I've pulled some excerpts from the call that I found noteworthy. The speaker is Steve Riggio, the B&N CEO. In the first excerpt, he is talking about the growth of the B&N Internet business:
Our Internet sales were clearly a bright spot in the quarter with a 13.9% growth excluding the effect of Harry Potter. I will note that this is the seventh straight quarter of growth for our Internet business with double digit growth in 2007 and for the first half of 2008. Traffic to the site is up, conversions are up and we continue to enhance the site from usability as well as a content perspective.

[Note from Maya: But not a word about the resignation of the CEO of that business line. Grrrr]

We've also begun to expand our content offerings to include products offered only online enabling us to leverage the eCommerce infrastructure we have built.

If you look at all of the business that we transact in our stores and online, and you exclude the effect of Harry Potter, and the music business, our comp sales are actually up a freckle about .6% overall.

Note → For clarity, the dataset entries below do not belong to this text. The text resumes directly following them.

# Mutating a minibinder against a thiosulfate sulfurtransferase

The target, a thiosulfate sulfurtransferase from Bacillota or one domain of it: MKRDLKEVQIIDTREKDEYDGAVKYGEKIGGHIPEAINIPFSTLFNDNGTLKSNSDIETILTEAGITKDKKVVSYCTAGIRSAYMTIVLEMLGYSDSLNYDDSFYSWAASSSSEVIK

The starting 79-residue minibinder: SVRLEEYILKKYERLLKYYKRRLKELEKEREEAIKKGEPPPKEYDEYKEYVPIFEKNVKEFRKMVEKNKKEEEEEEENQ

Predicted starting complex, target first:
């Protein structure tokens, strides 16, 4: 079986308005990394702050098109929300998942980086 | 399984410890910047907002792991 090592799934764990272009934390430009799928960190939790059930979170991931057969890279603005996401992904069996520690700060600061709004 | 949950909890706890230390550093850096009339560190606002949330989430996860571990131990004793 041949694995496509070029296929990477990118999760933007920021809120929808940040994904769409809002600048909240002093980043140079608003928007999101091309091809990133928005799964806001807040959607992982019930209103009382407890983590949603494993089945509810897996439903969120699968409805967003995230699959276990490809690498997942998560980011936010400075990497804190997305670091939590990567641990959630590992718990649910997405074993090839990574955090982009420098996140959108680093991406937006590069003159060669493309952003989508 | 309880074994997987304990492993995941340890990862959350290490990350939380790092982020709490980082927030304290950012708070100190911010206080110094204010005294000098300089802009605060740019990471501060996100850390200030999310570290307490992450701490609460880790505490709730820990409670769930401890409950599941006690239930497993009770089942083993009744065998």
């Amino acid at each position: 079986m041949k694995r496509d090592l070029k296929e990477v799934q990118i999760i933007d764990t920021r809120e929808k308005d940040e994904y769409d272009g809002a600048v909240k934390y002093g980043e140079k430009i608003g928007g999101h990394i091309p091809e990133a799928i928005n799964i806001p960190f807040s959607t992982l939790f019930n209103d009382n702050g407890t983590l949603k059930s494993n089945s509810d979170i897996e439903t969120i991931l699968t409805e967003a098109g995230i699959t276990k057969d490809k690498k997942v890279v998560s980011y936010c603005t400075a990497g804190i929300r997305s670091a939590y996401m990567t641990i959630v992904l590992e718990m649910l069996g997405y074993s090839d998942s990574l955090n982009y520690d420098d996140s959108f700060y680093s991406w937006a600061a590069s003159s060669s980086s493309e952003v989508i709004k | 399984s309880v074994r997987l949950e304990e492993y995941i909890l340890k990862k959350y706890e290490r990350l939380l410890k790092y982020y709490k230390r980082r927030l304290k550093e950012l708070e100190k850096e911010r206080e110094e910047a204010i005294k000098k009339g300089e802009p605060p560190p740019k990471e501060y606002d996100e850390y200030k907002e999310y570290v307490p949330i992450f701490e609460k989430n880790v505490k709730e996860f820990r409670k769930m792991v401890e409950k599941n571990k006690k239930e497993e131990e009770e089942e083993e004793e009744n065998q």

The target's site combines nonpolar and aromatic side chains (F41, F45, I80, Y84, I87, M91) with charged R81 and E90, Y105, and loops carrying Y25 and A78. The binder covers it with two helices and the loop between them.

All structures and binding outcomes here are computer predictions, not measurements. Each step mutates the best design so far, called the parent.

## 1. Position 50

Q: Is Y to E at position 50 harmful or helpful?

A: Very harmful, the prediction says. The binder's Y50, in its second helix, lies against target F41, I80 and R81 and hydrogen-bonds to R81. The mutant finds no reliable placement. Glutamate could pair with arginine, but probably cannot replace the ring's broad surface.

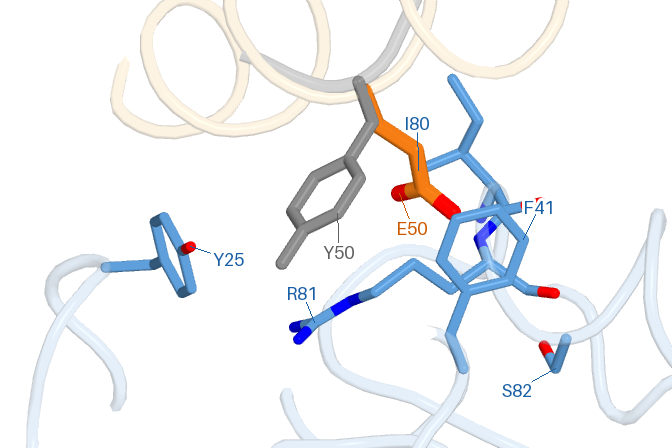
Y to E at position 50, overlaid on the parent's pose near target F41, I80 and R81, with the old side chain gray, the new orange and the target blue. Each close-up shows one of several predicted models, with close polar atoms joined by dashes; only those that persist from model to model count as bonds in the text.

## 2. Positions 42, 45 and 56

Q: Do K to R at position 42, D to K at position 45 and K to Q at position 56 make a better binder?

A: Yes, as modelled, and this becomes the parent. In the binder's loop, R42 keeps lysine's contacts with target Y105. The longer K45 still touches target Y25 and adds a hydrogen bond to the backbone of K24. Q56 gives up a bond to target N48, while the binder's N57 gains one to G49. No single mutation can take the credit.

So, all in all we're very pleased with the results of the quarter . . .
Riggio went on to talk about their membership program and the discounts associated with it:
Our member program is seven years old and we continue to experiment with a variety of different offers of different discounts at every level. So, is it typical of what we've been testing? Yes and we will continue to test. But, the message is that overall the amount of discounts that we give over and above the everyday discounts has been declining because we feel that we don't need to do that. Customers are coming back by the virtue of the fact that they're members . . .

Finally, Riggio talked about B&N's digital productions:
We began selling digital magazines earlier this year on the website. We're very encouraged by what we're seeing there and like with all new strategic developments of any type, we will announce it on the day that we launch but we can't really make any further comments on anything that we will be doing or might be doing, it's just so highly strategic . . .

There's the indication that we began selling digital magazines and the fact that we're very pleased with what we're seeing there points to a small slice of the arena. We do not believe that eBooks is the total universe of digital products that will be sold in the marketplace. It is a subset of a much larger arena of digital content in many ways. So, we're looking at the entire arena.

Seeking Alpha permits visitors to their site to quote up to 400 words as long as they give attribution and the link here. I've quoted 378 words.